Да нет, не плачу я. Это я так, душу себе разбередила. Невры у меня, видать. Чуть поволнуюсь или что, из этого вот глаза какая-то вода текет. Слезы-то я давно все выплакала. Нету их боле. Видать, теперича ракия цедится.
Конешно. Само собой, пью. И не две там или три, а поболе. Тут все бабы пьют, и я в другой раз тоже. Может, когда и будет такая жисть, чтоб не пили. А, брось, пущай пьют!
Сперва в ем что-то задрожит, задрожит. И сразу вода какая-то. Похоже на слезы, навроде бы плачу. А я и не плачу. Да нет же, говорю те, нет. И вишь, токо из левого. В правом ничё нет. Ведь так?
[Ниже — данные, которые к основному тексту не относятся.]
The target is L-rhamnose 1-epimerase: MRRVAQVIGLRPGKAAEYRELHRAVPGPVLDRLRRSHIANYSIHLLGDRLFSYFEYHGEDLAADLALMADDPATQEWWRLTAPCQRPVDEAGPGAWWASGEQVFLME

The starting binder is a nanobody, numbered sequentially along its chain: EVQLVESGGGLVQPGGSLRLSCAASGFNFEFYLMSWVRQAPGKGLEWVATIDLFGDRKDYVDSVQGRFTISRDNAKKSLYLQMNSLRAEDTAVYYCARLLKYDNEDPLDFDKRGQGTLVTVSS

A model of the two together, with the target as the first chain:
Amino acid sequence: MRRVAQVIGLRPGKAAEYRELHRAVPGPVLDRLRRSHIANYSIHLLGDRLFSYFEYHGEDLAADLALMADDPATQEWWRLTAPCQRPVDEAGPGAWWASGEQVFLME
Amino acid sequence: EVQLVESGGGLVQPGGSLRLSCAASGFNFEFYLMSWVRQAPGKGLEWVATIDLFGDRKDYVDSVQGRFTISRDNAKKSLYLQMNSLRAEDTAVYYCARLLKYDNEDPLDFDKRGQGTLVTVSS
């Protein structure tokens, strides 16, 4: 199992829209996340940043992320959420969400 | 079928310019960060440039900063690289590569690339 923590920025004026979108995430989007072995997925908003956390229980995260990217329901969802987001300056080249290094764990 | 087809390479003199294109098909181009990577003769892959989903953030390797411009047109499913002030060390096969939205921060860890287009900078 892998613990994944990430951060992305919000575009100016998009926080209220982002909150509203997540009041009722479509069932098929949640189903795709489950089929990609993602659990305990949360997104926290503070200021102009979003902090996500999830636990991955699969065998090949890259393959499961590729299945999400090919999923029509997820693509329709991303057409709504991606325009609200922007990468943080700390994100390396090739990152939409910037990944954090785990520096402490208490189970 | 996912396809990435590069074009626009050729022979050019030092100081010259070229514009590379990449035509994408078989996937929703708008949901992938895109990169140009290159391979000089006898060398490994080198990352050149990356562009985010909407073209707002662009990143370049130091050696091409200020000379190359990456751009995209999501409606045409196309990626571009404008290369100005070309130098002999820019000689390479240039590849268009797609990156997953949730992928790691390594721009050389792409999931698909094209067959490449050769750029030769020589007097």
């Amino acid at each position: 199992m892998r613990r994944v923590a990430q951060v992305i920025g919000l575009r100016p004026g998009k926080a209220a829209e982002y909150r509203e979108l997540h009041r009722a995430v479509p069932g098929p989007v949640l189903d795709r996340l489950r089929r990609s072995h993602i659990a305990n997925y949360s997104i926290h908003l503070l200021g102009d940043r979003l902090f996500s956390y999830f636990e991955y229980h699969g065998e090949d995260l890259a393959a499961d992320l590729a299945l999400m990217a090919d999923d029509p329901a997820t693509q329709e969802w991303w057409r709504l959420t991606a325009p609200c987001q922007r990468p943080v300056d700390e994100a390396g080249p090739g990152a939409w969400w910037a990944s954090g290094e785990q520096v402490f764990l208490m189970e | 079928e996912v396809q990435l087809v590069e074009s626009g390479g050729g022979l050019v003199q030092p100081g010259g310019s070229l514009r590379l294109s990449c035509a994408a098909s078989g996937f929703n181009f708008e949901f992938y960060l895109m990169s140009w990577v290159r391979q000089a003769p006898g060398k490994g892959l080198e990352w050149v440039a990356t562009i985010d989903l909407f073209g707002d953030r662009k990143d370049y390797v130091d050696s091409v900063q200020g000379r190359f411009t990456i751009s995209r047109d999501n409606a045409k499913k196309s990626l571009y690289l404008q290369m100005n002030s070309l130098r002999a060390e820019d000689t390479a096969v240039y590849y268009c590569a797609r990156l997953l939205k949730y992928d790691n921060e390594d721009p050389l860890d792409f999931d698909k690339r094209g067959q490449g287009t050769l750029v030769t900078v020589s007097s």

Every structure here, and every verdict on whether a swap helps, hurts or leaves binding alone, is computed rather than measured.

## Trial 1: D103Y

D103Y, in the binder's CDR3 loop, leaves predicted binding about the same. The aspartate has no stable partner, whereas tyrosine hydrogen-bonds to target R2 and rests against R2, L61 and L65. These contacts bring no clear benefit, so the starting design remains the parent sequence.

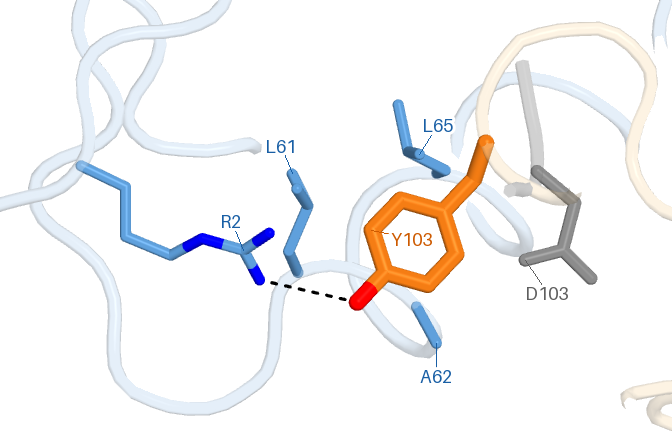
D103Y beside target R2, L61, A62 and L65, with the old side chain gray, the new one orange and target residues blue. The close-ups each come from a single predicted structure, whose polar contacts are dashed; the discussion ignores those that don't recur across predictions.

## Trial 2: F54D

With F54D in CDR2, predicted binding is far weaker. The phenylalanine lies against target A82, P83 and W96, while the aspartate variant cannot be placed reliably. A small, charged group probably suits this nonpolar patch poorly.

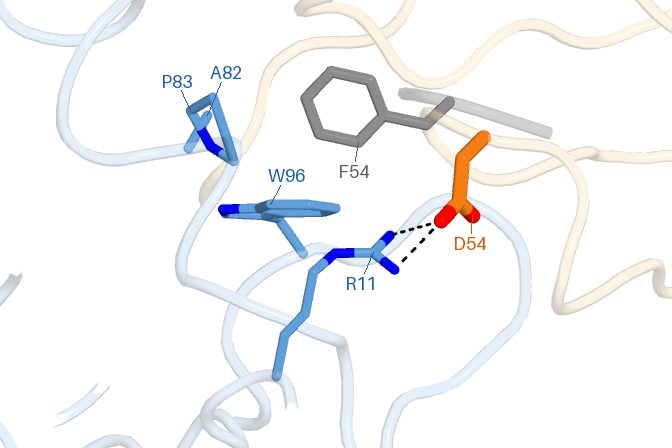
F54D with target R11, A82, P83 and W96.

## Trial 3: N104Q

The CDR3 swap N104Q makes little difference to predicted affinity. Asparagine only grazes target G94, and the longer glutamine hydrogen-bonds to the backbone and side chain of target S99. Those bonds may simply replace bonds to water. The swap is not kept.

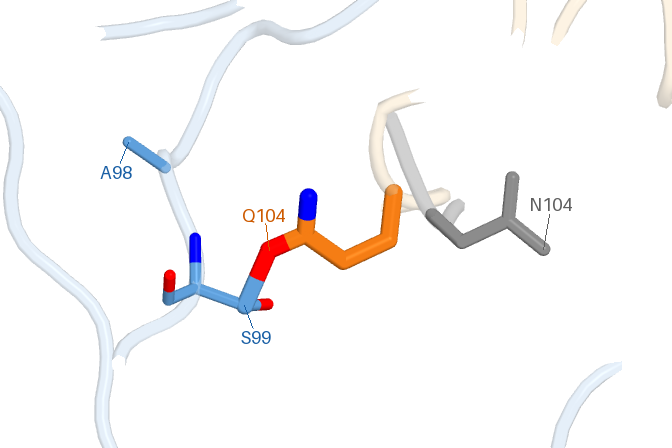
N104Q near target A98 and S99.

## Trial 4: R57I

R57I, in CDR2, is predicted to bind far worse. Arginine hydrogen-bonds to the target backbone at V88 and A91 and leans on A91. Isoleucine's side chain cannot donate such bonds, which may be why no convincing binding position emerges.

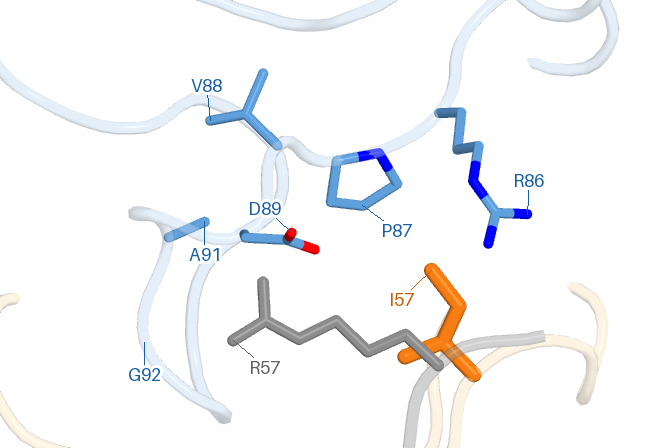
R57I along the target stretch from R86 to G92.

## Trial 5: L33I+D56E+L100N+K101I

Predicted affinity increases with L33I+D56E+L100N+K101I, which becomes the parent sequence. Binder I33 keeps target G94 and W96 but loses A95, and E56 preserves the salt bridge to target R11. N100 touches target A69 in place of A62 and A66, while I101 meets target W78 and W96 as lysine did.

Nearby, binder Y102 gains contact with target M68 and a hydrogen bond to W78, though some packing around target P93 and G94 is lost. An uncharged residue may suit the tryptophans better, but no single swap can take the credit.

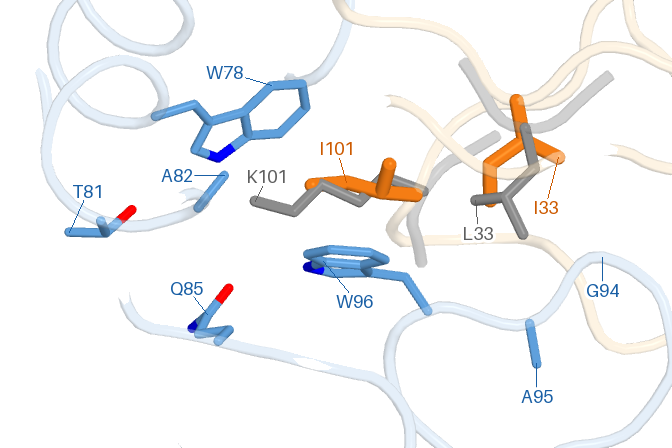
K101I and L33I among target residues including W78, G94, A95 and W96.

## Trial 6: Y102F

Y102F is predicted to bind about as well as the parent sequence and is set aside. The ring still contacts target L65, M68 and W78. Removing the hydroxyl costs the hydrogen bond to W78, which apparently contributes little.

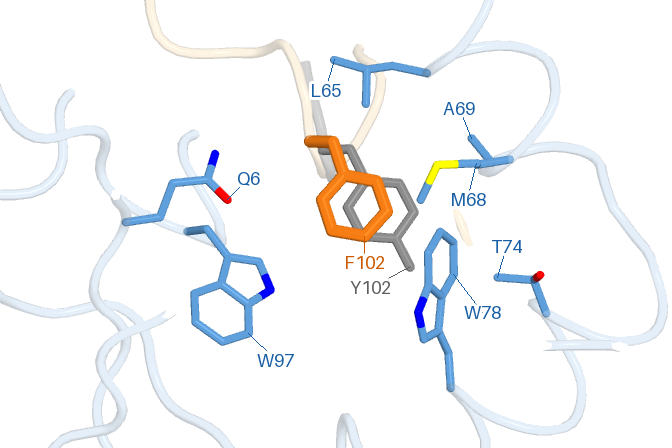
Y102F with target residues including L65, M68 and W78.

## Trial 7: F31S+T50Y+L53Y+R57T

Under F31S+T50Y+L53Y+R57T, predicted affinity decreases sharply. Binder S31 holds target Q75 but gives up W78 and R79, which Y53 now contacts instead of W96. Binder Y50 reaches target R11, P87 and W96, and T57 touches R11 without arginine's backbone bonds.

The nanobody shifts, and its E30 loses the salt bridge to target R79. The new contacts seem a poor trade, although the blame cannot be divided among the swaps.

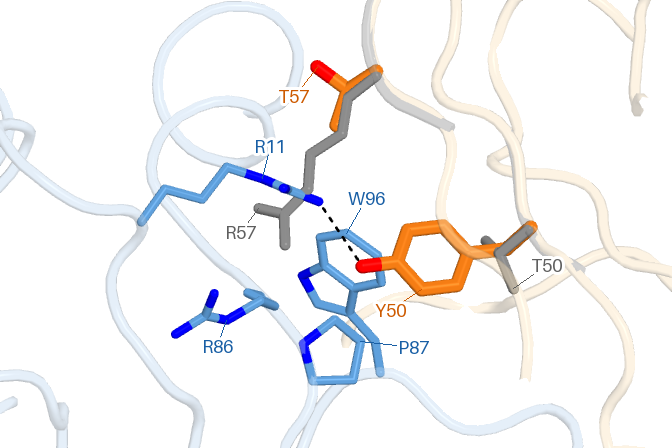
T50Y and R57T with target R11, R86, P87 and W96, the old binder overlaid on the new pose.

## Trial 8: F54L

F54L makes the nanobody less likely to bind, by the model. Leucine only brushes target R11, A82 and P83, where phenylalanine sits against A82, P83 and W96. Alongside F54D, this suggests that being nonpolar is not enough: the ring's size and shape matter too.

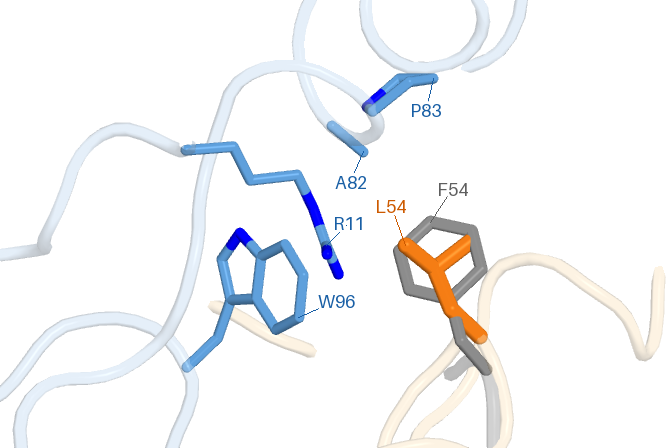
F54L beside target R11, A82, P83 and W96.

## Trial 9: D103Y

Был у меня еще один ребенок. До бедной Миланы, мальчичик. Ну ровно куколка, такой из себя красавчик был. Ноне и его нету. Хочь облейся слезьми, кто тебя увидит? Голоси хочь до завтра, никто не услышит!
Окучивали мы в тот день кукурузу. Поле у нас было в Стеклянице. Надо быть, там и в старину хорошо кукуруза родила, зерно как стеклянное. Потому люди и весь тот край назвали Стекляница. А другие говорят, это от колодца, не скажу тебе в точности. Колодец там и посейчас стоит. И в ем вода блестит, что твое зеркало. Вот там и было у нас поле под кукурузой.
А пекло стояло, господи помилуй! С раннего утра. Впору сгореть заживо. Обедали около десяти, а встала я с петухами, часа этак в три, до зари отстряпалась, есть хочу страсть. Брюхо-то у меня до зубов, вот-вот рожу.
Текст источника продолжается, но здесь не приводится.